霍雨浩没带他回出租屋包扎,而是把他带到附近一家诊所,买了药让诊所医生代劳。
诊所的医生似乎和霍雨浩已经认识,见他带着人来还挑了挑眉,用眼神询问他今天怎么还有生面孔。霍雨浩一如既往没多说什么,只一句麻烦你了。
唐舞麟在外头老老实实坐着处理伤口,霍雨浩借了卫生间洗手,来之前他手上沾了灰和血,沙子掺杂在伤口里,被他一点点洗干净。
他现在真的需要冷静一下。
戴华斌查到了他具体住在哪,那间出租屋不用进去他也知道里面是什么样,显然已经住不下去了,眼下还得重新找个安全的地方对付一晚,提前退租的事也要找房东说一声。
霍雨浩面无表情地想着。
左脸颊的伤口此时仍然火辣辣地发疼,只要想到唐舞麟给他挡的那一棍,他的心情就更不可避免地感到烦躁。
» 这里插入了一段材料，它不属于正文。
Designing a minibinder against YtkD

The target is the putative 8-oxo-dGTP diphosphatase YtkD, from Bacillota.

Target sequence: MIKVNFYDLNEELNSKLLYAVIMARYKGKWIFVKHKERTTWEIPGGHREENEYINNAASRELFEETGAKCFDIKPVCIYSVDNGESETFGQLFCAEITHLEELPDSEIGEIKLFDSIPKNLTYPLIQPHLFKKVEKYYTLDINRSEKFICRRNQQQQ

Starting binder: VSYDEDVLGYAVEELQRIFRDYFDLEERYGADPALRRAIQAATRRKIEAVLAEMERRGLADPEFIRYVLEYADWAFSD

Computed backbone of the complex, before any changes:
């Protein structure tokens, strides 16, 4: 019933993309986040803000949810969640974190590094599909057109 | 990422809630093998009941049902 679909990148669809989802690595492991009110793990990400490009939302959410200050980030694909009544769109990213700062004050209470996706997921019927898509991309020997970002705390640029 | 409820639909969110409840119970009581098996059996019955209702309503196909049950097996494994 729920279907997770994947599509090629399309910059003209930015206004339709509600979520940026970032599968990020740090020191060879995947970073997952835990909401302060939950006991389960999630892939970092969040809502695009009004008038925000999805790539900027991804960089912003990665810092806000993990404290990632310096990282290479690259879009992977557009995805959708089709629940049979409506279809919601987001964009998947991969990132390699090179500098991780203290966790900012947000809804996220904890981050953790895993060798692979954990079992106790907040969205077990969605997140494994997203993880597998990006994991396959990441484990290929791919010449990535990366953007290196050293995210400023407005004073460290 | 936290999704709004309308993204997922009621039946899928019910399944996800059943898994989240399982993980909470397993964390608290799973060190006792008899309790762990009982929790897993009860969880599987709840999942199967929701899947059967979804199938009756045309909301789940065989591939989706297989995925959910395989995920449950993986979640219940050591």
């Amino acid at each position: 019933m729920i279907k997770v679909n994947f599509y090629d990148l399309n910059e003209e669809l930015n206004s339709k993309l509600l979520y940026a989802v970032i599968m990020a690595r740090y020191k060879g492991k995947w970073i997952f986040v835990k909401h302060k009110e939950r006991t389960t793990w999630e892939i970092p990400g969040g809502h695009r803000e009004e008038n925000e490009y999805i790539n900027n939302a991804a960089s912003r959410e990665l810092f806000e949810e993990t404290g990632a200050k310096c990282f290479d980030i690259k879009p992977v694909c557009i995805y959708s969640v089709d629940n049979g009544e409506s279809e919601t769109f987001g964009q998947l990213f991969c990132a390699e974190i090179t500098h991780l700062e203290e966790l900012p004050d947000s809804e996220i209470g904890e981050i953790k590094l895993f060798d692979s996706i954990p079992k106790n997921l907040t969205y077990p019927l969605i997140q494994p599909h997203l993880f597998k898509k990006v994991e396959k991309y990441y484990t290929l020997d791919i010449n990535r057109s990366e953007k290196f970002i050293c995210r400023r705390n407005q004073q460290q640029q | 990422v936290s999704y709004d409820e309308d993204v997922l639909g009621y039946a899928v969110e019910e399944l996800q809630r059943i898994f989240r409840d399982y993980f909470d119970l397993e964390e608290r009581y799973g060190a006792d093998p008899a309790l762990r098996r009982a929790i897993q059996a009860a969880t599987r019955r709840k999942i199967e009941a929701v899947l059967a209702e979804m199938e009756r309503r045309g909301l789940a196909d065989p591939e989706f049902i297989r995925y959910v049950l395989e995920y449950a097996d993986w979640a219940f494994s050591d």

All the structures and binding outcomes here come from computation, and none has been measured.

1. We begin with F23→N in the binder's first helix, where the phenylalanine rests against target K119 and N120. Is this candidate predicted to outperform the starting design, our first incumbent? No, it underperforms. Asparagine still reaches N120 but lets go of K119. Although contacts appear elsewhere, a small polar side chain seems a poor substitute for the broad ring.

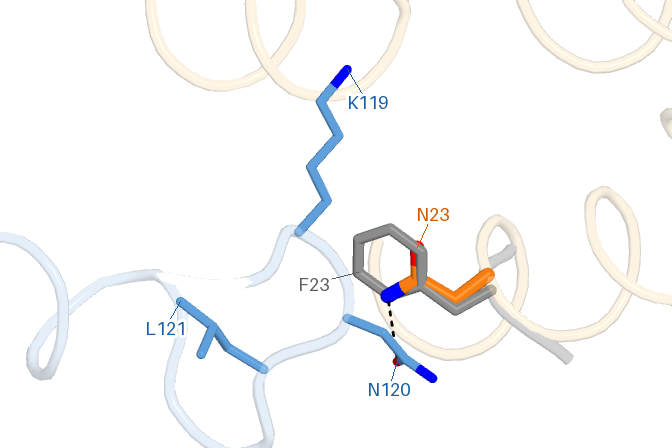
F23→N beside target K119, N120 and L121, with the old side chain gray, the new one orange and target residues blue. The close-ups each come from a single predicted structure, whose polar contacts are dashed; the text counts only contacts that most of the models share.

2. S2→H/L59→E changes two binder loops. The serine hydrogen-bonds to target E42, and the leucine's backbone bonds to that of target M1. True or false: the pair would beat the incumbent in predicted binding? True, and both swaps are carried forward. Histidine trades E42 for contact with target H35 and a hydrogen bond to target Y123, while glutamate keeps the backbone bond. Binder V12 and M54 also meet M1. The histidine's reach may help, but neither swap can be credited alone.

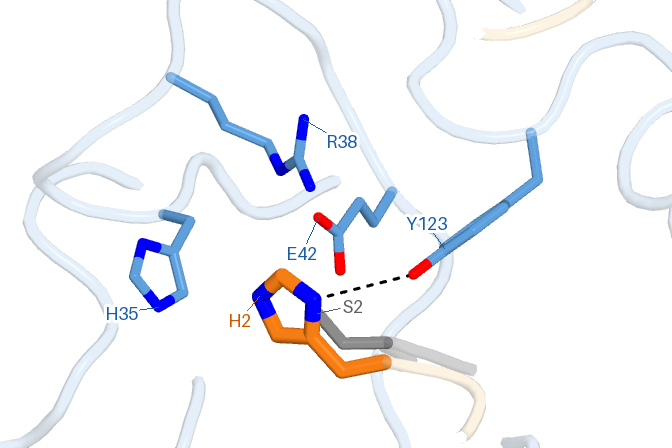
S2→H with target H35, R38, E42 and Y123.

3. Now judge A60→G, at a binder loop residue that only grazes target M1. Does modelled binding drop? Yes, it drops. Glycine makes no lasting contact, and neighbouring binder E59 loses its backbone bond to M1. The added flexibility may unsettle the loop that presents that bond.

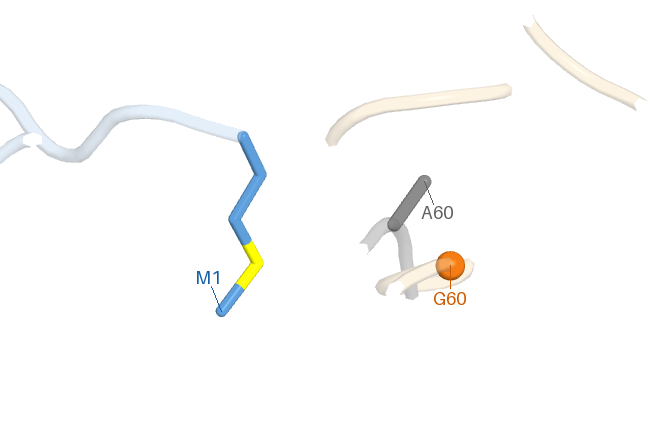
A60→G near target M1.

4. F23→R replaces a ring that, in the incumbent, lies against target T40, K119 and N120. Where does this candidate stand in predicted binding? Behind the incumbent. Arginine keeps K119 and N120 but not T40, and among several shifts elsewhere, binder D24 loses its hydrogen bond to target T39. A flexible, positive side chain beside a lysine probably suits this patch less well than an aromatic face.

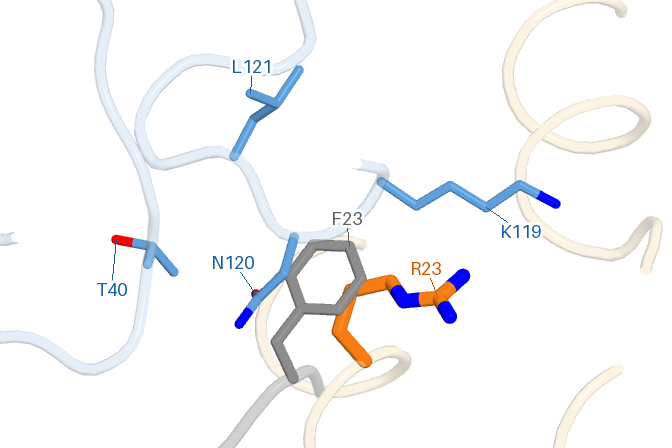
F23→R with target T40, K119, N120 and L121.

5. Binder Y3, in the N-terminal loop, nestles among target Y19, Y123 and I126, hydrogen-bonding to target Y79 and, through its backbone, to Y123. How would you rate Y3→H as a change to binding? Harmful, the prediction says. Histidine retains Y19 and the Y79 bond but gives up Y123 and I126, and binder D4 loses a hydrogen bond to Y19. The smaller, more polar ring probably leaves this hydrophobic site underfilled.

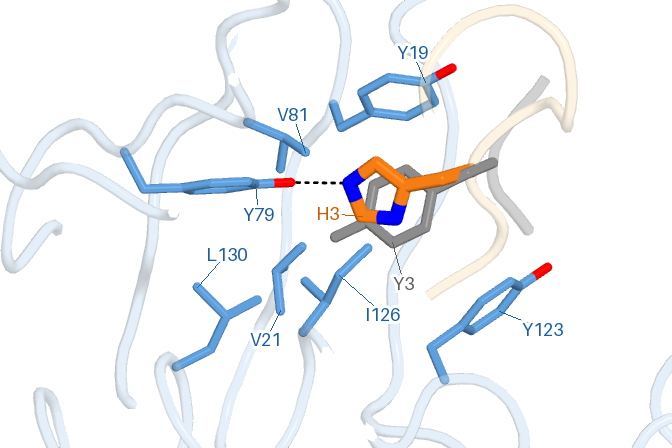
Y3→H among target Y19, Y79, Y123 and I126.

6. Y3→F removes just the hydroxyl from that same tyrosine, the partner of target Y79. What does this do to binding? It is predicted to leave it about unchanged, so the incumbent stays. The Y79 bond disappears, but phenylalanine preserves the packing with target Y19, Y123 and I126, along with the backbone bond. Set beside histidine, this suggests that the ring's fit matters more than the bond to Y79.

霍雨浩甩了甩水,推开卫生间的门走出去。
唐舞麟已经包扎得差不多了,少年抱着书包坐在诊所的椅子上,垂着眼睫不知在想些什么,听见霍雨浩的动静,又抬头朝他看过来。
“还好么?”霍雨浩开口。
唐舞麟挑了挑眉:“你呢?”
他问:“你经常和这些人打架,然后受伤吗?”
“……”霍雨浩别过头,他沉默了一两秒,又转过头来,“你偷偷跟踪我,还好意思反问我这些?”
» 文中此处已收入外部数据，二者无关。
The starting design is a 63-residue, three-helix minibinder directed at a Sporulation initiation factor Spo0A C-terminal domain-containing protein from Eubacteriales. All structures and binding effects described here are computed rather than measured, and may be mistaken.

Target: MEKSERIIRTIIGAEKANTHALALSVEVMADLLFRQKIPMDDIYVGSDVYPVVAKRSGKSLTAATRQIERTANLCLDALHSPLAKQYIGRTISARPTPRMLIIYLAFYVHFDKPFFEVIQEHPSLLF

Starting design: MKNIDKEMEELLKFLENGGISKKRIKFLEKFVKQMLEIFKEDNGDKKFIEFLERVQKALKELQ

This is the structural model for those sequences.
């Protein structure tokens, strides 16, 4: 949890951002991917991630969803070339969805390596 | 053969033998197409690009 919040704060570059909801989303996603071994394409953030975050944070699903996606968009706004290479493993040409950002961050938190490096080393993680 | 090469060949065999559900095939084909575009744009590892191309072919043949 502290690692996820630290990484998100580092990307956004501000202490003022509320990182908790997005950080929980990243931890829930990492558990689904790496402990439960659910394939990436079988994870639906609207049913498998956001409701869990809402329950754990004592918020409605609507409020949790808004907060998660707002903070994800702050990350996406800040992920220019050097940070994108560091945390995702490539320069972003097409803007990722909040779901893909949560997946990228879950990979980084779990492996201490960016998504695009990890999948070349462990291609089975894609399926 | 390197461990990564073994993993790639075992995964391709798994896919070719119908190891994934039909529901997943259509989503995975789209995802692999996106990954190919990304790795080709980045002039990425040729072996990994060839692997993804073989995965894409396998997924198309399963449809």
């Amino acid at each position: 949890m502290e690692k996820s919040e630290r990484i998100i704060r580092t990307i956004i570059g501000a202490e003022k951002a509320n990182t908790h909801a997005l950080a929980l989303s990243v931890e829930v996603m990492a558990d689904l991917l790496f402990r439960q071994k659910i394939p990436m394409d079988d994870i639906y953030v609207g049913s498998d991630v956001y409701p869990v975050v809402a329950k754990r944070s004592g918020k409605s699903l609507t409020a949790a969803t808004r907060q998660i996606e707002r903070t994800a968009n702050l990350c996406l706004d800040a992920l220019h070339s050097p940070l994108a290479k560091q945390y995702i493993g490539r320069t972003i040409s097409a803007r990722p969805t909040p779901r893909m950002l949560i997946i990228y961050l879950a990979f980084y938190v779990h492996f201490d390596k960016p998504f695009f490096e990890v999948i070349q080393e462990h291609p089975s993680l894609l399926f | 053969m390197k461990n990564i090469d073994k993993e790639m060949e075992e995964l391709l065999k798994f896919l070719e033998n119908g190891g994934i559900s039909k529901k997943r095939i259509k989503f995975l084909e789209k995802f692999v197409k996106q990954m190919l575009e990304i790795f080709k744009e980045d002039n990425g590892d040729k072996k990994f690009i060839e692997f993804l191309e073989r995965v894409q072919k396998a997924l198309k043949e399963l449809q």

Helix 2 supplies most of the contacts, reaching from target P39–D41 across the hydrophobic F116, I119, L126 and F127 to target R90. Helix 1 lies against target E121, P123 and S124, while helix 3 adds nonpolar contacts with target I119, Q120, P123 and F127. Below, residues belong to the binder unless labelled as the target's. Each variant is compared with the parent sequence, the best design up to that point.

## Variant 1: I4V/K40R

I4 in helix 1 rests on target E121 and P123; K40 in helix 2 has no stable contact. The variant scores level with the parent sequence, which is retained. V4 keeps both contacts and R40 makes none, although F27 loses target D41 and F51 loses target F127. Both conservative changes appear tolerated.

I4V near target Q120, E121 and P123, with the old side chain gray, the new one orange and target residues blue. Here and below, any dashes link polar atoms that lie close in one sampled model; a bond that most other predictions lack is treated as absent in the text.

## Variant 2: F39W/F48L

“我没有,”唐舞麟有点委屈,“你买的资料落在我包里,忘了带上去了,我之后想起来才去找你的。”
“次次都这么巧合?”霍雨浩半信半疑,“上次也是?”
“所以上次你也准备和那个人打架吗?你们经常这样?”
“还轮不到你来质问我吧?”
“我没有质问你,”唐舞麟语气平和,他盯着霍雨浩的伤口,说,“你会受伤,我只是很担心。”
霍雨浩又不说话了。
他一时间不知道说什么,像是被蜜蜂蛰了一下,身体某处泛起一片不算很疼的滚烫。
他又移开了目光。
现在说习惯了,会不会显得矫情?
唐舞麟追着他的目光,站起身来,走到霍雨浩面前:“……雨浩,我们算是朋友吧?”
“如果我没有出现,那一棍子就会落到你身上,你能保证一次没什么,可下一次呢?万一受伤落下病根呢?”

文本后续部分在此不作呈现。